#### [TASK ITEM]
What you should give back is every line from the one containing "Arg96 in CDR3" through the last line of the records below, word for word and without pictures.

#### [RECORDED DATA]

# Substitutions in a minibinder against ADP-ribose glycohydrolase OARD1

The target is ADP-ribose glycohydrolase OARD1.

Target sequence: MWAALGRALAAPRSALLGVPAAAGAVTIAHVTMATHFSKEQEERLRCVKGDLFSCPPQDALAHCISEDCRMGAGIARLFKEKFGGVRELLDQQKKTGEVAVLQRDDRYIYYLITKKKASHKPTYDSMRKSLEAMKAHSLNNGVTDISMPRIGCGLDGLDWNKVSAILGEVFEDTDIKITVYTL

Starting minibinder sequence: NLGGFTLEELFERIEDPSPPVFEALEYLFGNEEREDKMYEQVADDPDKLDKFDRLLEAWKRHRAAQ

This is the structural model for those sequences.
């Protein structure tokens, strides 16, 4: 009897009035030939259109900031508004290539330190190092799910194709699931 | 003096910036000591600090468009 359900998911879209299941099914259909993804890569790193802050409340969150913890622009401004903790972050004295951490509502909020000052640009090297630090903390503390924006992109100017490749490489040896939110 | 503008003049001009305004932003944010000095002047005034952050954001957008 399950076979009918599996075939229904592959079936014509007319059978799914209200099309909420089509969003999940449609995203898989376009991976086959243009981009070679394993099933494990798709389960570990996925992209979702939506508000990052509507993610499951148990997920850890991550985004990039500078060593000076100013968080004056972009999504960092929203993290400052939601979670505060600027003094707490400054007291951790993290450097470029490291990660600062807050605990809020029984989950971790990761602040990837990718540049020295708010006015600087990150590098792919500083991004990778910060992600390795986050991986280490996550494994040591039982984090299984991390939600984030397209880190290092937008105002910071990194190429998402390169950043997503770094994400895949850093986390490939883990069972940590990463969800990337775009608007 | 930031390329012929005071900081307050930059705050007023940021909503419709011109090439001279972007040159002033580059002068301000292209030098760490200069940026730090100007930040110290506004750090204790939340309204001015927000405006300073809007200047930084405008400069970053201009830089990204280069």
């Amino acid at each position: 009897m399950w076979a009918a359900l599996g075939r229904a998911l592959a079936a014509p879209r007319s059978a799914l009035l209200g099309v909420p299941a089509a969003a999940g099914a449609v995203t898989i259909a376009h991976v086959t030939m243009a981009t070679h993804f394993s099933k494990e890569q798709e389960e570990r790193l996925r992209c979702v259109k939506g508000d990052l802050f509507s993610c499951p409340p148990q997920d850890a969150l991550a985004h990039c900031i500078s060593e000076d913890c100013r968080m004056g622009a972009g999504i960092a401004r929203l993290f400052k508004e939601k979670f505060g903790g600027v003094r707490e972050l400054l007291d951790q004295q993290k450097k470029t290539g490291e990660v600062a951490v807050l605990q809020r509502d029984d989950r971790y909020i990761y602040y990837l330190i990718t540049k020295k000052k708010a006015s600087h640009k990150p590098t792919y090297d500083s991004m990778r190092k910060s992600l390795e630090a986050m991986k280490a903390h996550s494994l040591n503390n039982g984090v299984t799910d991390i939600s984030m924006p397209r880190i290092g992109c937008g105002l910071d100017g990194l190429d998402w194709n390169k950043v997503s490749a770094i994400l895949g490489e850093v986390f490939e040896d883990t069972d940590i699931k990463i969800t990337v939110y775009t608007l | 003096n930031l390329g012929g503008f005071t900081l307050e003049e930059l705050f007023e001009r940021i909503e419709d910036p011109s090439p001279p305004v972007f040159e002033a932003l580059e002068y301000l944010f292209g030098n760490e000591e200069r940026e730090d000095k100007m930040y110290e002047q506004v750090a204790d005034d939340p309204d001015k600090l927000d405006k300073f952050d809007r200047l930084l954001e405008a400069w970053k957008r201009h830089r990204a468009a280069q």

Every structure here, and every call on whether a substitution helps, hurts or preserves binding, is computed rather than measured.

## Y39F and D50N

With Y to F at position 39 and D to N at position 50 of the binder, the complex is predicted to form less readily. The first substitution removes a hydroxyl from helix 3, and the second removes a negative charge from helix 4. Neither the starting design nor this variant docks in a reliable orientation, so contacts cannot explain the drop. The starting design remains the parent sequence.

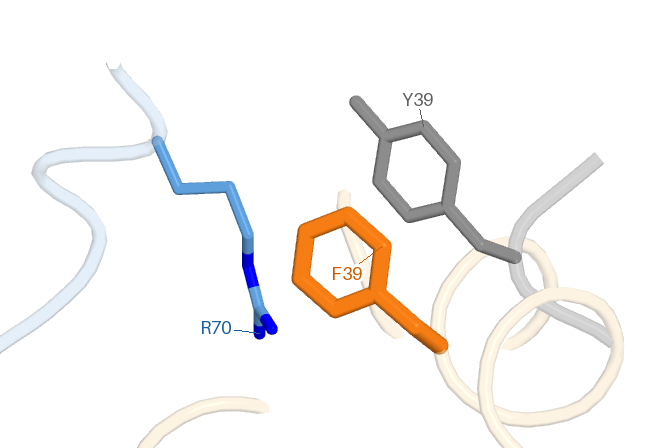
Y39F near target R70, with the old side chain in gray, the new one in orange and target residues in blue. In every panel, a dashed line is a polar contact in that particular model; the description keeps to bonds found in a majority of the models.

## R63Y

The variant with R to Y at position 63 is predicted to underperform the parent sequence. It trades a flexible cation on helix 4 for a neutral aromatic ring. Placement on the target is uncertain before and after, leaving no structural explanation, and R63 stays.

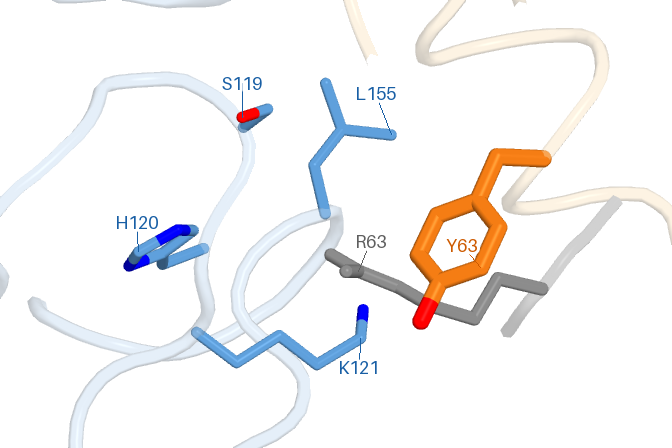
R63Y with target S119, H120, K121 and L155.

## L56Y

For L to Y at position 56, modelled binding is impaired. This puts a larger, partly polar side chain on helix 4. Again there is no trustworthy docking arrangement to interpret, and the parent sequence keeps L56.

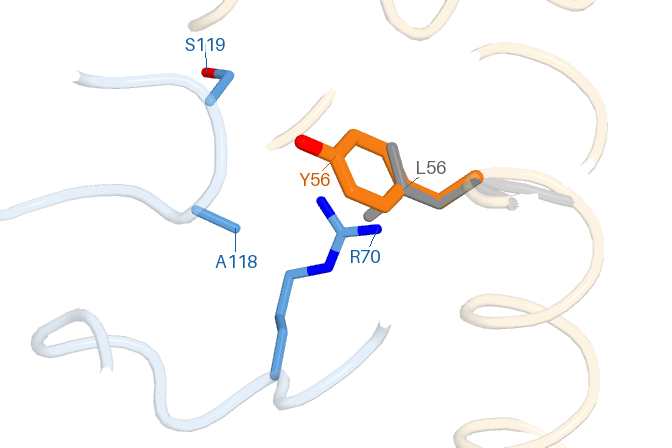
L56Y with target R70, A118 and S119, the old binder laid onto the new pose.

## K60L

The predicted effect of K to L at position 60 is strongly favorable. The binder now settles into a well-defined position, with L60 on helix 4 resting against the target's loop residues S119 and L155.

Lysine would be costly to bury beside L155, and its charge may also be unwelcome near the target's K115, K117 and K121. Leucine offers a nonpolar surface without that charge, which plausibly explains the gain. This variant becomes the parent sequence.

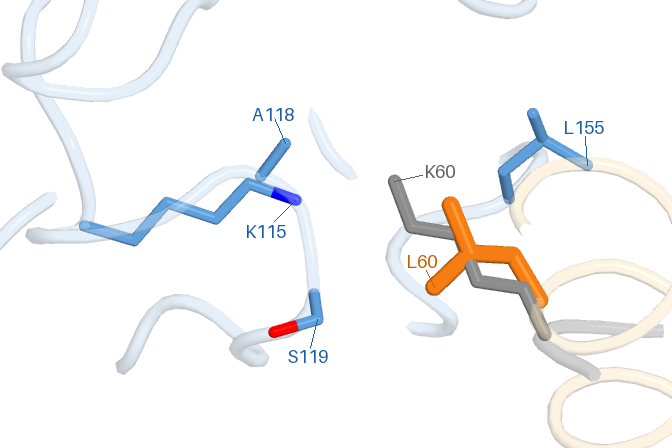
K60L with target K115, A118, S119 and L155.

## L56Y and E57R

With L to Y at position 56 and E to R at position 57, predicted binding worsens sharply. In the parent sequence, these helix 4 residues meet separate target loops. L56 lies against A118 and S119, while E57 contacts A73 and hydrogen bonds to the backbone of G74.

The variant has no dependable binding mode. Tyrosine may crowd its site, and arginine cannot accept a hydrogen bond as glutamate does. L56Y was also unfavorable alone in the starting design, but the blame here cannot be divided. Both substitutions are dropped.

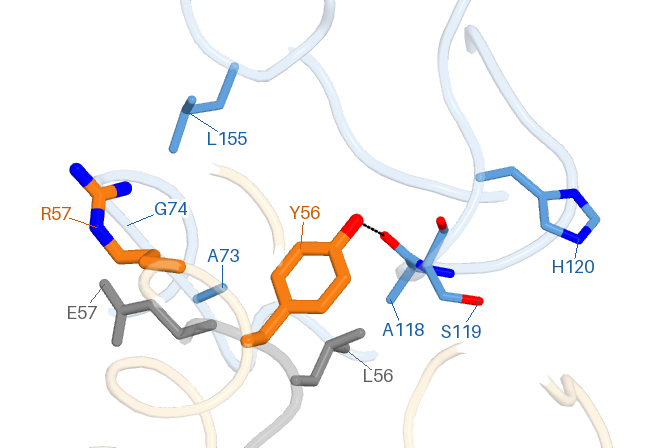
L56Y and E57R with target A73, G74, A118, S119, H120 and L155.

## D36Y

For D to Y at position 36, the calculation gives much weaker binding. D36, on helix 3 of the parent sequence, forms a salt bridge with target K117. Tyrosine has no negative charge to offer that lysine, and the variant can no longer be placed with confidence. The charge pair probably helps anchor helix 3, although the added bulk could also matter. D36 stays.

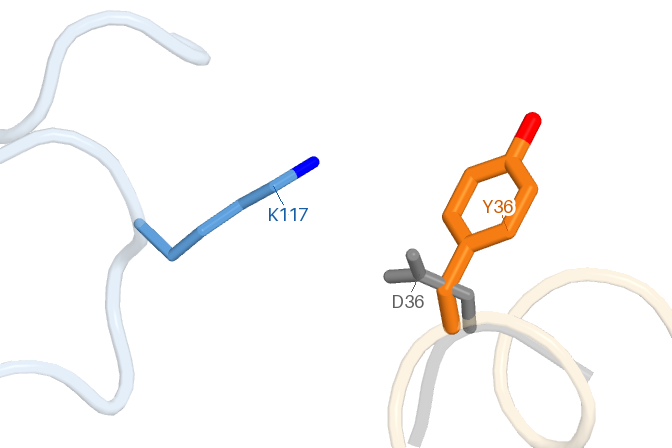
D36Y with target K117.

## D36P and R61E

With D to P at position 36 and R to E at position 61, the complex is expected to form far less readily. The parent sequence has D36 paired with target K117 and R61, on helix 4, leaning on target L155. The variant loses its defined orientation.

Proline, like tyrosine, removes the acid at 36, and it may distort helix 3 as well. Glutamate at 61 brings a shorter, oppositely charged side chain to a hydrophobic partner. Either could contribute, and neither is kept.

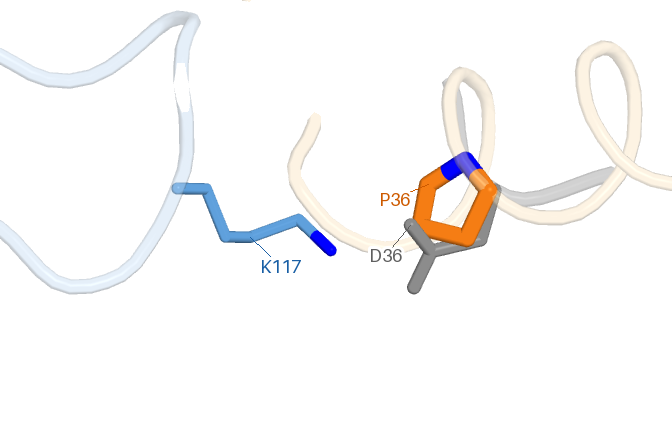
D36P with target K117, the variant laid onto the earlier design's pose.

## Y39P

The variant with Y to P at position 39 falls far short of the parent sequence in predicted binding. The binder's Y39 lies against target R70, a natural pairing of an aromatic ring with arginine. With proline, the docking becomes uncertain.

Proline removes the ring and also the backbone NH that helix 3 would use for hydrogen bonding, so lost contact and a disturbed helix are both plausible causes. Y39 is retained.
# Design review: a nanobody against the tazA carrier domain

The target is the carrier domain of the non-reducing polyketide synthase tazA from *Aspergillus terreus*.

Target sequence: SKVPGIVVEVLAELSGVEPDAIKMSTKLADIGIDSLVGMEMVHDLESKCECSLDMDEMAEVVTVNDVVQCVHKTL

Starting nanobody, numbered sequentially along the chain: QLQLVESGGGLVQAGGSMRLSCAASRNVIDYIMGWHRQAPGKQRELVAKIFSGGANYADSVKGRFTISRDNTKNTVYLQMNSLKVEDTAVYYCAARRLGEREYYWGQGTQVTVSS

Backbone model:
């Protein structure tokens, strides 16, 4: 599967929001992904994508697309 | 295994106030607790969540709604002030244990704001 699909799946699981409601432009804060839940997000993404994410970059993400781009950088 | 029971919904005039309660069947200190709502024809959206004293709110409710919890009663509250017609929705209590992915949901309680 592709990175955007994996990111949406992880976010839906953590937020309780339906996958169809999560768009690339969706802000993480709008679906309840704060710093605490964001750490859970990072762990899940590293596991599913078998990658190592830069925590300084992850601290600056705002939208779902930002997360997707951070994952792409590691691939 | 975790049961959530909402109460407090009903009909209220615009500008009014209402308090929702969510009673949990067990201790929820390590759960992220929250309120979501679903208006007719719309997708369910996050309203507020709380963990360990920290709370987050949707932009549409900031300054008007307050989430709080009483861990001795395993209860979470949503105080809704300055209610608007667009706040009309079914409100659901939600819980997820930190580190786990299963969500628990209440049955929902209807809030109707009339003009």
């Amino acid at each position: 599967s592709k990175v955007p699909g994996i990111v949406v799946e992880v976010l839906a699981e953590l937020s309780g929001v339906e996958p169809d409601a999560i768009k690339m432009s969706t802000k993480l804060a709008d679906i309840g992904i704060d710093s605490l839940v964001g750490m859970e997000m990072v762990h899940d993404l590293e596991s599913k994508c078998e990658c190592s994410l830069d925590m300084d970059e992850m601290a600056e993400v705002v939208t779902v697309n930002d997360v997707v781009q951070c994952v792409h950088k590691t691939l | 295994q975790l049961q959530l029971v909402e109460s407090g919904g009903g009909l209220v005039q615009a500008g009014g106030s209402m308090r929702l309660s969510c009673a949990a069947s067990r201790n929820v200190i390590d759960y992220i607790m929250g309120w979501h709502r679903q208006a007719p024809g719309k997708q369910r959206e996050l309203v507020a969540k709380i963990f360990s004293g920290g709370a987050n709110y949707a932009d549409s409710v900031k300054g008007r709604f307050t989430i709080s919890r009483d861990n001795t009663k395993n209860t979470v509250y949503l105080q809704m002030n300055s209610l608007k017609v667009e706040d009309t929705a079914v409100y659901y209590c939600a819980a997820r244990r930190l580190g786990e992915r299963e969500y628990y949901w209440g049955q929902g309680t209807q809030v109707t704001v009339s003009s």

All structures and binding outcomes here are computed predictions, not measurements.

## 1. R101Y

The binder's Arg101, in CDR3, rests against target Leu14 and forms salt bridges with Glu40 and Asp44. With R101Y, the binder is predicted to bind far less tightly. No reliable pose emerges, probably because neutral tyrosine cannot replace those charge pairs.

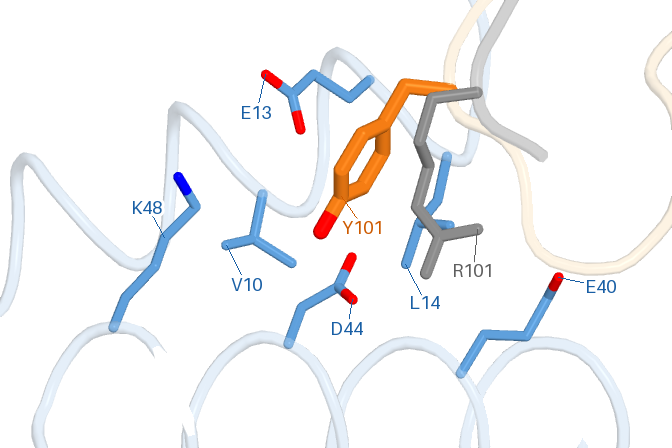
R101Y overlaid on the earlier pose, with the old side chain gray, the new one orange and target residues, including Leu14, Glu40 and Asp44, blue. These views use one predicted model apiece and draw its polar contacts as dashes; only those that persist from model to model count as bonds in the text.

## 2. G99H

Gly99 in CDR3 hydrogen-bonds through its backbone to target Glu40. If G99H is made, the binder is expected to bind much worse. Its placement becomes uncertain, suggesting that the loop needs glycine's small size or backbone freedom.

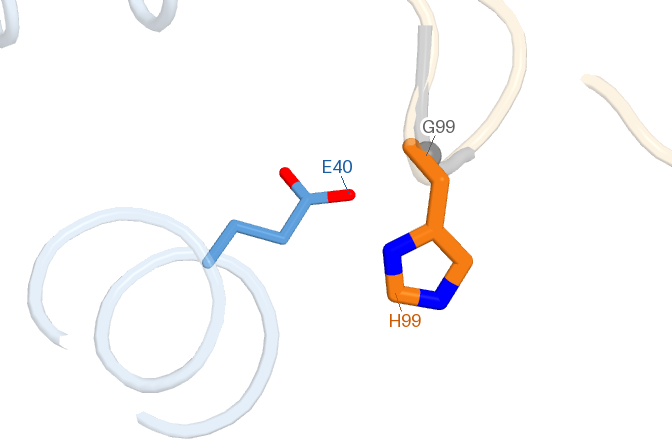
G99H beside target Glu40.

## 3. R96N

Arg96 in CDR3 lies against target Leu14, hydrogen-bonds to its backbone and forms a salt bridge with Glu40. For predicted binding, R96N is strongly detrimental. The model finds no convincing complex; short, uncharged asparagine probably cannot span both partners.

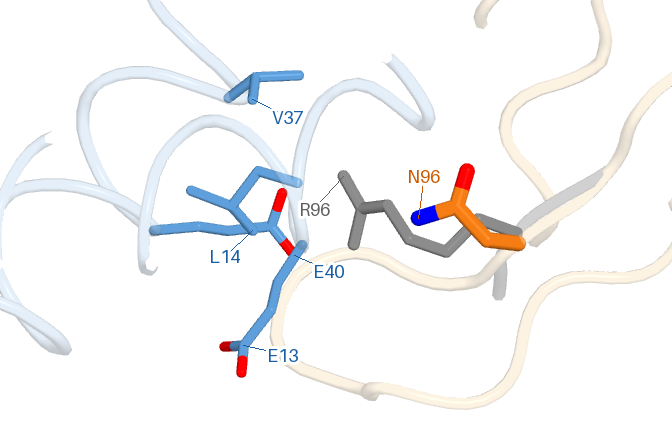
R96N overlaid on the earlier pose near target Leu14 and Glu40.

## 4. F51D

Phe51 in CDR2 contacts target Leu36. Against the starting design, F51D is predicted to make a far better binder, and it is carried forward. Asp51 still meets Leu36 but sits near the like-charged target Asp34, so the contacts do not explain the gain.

#### [ANSWER TO THE PROBLEM]
Arg96 in CDR3 lies against target Leu14, hydrogen-bonds to its backbone and forms a salt bridge with Glu40. For predicted binding, R96N is strongly detrimental. The model finds no convincing complex; short, uncharged asparagine probably cannot span both partners.

R96N overlaid on the earlier pose near target Leu14 and Glu40.

## 4. F51D

Phe51 in CDR2 contacts target Leu36. Against the starting design, F51D is predicted to make a far better binder, and it is carried forward. Asp51 still meets Leu36 but sits near the like-charged target Asp34, so the contacts do not explain the gain.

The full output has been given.